En muchos casos, en los medios se sigue hablando de asesinato o crimen y no de femicidio así como se sigue cuestionando el lugar de la mujer como causante de una violación a partir de sus actos o su forma de vestir.

Muy poco cambió el enfoque desde los mal llamados “crímenes pasionales” o el femicidio de Alicia Muñiz ( el primer femicidio mediático) titulado por una conocida revista  como “La muerte de la mujer de Monzón” o el fallido titular  de la Nación sobre “las chicas que viajan solas” en relación al doble femicidio de las jóvenes mochileras argentinas asesinadas en Ecuador.

Las chicas no viajaban solas, viajaban solas de hombres.
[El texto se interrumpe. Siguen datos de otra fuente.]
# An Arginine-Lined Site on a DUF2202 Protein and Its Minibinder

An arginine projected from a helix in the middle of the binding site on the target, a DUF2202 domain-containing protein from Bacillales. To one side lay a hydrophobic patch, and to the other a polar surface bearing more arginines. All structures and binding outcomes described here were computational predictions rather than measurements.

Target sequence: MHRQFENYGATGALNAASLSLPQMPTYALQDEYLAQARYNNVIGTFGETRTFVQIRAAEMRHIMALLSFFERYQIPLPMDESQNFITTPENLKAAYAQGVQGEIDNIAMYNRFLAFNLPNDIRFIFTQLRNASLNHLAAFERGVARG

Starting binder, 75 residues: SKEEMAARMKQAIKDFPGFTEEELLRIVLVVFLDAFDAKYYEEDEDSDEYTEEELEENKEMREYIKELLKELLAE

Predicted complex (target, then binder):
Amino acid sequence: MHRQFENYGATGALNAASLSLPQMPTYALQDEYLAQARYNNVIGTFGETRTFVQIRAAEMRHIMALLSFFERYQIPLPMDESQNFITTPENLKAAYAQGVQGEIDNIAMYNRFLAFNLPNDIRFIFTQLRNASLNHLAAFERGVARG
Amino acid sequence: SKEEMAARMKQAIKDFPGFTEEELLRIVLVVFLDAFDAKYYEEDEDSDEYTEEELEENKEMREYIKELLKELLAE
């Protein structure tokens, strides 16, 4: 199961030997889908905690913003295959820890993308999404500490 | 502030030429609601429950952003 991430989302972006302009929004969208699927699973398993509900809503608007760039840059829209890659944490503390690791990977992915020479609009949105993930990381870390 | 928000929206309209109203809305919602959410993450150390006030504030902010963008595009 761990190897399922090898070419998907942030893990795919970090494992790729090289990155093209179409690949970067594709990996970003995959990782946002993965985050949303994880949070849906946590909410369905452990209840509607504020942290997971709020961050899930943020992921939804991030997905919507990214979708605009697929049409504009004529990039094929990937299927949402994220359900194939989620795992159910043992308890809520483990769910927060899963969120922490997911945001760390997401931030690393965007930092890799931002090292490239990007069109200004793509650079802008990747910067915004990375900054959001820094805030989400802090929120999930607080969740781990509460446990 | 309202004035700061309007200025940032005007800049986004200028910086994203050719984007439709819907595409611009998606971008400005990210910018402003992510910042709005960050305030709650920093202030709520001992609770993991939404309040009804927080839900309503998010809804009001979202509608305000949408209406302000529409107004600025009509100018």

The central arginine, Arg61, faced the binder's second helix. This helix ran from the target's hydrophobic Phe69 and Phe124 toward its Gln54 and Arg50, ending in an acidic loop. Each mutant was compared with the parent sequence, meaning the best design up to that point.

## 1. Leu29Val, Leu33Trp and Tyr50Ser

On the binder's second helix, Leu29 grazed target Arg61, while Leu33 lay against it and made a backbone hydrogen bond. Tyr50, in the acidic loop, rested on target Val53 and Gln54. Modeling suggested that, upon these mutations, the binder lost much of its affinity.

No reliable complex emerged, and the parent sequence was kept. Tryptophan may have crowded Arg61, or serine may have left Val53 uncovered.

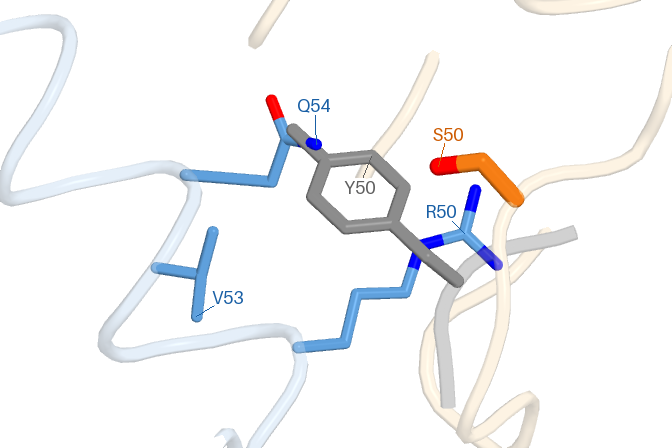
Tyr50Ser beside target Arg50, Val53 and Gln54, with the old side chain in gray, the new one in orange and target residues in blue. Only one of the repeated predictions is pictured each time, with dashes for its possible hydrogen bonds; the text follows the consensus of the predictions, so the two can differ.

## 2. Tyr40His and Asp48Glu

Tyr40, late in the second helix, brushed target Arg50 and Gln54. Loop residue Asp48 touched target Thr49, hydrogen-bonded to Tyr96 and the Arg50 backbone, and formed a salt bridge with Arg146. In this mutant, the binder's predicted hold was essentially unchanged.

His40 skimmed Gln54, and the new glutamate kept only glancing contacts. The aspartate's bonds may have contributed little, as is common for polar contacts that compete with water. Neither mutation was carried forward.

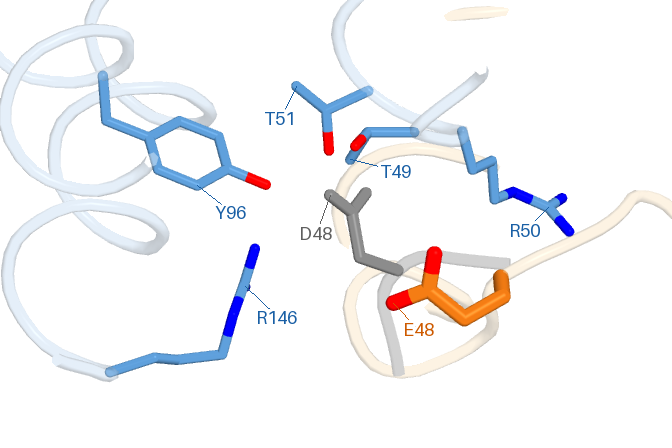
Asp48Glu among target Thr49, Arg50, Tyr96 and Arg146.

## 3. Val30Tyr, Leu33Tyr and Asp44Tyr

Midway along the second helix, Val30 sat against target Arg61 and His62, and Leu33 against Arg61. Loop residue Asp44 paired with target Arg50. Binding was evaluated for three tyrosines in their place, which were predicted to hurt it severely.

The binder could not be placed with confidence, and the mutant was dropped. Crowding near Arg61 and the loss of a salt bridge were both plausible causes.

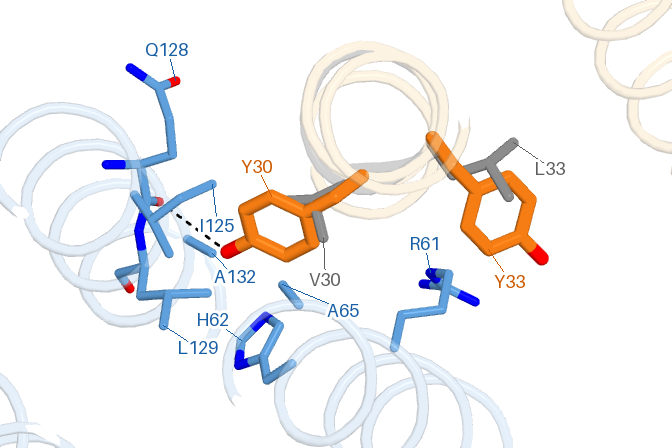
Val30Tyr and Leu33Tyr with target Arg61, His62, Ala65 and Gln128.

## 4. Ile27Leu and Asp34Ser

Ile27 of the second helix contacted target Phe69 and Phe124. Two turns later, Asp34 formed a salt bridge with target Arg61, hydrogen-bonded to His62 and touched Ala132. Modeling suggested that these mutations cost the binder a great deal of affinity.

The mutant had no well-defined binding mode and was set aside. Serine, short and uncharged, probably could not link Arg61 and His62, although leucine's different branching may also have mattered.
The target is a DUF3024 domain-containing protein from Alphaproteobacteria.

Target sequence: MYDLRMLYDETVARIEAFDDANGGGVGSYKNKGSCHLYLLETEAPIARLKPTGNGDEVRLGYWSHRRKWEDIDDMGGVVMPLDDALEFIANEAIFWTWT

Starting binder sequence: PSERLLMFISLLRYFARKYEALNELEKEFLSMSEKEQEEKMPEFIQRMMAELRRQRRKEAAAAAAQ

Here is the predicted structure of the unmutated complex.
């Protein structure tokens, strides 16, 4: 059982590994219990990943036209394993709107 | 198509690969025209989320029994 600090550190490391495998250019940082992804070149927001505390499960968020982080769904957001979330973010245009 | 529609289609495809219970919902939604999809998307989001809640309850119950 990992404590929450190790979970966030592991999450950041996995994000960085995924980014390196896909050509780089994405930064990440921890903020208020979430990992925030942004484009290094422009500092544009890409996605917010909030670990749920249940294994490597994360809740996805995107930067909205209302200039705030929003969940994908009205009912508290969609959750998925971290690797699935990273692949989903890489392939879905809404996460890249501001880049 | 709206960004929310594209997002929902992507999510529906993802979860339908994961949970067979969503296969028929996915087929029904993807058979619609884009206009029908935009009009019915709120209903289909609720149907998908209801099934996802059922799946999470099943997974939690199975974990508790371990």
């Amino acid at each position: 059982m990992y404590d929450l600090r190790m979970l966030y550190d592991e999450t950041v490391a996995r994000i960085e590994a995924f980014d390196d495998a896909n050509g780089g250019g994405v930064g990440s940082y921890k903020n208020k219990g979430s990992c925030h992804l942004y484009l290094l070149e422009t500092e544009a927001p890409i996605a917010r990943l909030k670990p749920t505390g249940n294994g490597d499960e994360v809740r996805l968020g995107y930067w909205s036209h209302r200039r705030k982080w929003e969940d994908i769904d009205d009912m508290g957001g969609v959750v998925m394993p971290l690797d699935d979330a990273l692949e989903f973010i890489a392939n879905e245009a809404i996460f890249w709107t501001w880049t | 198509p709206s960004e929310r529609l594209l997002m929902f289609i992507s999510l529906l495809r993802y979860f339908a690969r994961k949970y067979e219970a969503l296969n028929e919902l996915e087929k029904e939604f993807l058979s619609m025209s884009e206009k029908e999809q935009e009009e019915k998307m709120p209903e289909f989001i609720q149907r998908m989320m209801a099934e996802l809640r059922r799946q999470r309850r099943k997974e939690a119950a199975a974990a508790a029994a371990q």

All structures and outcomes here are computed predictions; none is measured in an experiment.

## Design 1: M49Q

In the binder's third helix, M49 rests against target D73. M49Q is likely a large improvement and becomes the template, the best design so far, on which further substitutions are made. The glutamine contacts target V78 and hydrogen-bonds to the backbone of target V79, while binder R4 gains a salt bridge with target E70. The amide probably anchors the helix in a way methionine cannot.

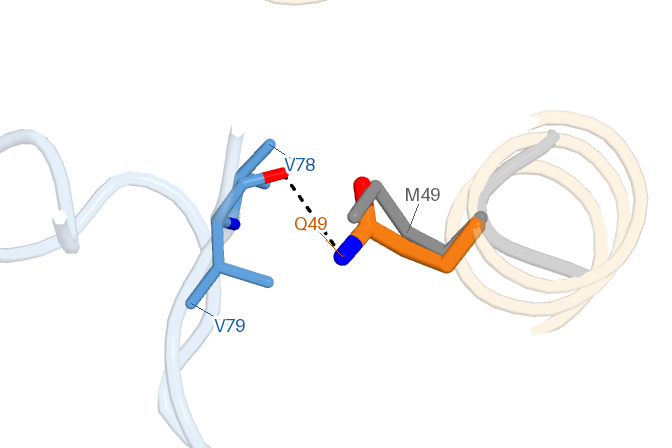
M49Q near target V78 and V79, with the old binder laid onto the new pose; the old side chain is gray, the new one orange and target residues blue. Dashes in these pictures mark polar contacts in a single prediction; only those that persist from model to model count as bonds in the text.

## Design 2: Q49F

En su momento, no solo fue presentado como un crimen, sino que el diario llenó sus páginas con “tips” o cuidados que deben tener las jóvenes que viajan solas.

No muy lejos de esto estuvieron los repudiables dichos de algunos comunicadores varones durante esta semana sobre la violación en grupo a una joven en el barrio de Palermo hace pocos días.

El desafío es “cómo informar sin espectacularizar, sin que la violencia se transforme en un espectáculo», como dice Rita Segato.

Para eso “es indispensable una discusión conjunta, reuniones de editores de medios y formadores de periodistas para tomar decisiones para revisar la manera en que la violencia feminicida y violadora, o sea, la violencia de género, se informa a la población.”

Este 8M saldremos a las calles para encontrarnos, celebrar lo logrado, amplificar la marea pero, sobre todo, saldremos para recordar y recordarnos que todavía falta mucho por hacer.